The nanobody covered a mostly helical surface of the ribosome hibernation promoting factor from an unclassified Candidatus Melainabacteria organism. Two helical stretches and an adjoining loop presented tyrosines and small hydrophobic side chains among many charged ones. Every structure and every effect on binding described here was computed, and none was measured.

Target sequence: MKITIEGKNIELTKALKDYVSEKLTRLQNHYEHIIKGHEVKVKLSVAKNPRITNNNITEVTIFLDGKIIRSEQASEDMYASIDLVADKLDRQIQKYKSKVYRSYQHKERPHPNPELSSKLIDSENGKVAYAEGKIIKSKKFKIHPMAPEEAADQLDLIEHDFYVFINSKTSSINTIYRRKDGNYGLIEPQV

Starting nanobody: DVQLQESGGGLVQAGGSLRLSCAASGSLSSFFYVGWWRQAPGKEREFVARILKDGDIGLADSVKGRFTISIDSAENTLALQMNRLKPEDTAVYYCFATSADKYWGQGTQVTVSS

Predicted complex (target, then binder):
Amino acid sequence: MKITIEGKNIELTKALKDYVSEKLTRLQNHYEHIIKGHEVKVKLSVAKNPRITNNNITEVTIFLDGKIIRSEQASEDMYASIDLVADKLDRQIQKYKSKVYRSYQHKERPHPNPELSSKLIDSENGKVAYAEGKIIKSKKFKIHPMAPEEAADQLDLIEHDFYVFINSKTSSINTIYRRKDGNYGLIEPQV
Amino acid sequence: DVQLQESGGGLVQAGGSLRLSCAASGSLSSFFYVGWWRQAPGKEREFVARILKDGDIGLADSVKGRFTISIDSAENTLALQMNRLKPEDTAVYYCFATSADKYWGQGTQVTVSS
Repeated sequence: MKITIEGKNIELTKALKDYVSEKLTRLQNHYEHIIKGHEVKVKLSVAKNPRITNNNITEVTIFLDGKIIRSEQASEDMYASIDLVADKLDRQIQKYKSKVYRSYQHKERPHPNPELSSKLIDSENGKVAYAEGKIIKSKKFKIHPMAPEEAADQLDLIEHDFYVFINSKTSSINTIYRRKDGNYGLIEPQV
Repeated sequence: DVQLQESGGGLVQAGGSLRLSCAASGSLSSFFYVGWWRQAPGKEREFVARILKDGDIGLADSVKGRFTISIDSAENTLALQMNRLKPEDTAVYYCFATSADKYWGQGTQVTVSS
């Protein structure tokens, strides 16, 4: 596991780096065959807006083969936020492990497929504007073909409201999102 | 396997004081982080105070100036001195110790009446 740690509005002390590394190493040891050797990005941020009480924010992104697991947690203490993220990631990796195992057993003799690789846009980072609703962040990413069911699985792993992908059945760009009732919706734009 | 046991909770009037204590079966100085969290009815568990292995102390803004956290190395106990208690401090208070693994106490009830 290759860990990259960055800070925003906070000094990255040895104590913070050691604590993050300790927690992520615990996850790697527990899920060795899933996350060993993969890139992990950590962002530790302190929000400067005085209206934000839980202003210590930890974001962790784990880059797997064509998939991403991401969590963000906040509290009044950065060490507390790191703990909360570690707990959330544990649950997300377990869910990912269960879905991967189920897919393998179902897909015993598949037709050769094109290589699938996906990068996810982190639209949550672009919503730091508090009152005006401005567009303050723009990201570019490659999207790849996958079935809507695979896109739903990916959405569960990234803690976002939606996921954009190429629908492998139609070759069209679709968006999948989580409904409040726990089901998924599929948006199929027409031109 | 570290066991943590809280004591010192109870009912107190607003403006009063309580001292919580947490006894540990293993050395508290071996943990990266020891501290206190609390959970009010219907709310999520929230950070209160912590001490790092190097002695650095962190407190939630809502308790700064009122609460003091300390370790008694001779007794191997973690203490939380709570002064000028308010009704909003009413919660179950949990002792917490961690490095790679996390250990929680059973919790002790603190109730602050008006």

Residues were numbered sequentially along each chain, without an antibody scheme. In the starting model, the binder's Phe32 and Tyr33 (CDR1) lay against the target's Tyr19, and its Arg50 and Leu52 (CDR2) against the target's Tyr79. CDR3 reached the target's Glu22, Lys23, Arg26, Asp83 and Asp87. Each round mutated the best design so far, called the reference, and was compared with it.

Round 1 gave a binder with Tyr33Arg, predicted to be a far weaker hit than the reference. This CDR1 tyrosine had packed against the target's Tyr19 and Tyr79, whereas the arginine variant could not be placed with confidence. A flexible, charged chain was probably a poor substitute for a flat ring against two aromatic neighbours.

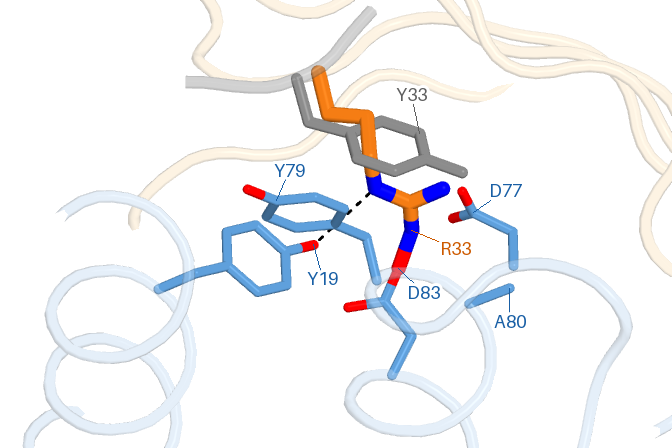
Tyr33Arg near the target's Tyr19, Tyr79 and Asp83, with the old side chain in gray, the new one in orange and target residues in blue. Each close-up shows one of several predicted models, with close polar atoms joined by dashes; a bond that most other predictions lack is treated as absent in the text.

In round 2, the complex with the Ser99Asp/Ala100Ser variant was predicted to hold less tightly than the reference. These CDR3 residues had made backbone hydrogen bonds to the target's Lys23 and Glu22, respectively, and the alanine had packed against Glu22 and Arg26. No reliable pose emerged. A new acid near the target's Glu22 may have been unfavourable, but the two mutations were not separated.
□ □ □
* _DIRECTIONS_
A single number is required: how many lines in the material hold the word "complex".

* _WRITTEN ANSWER_
2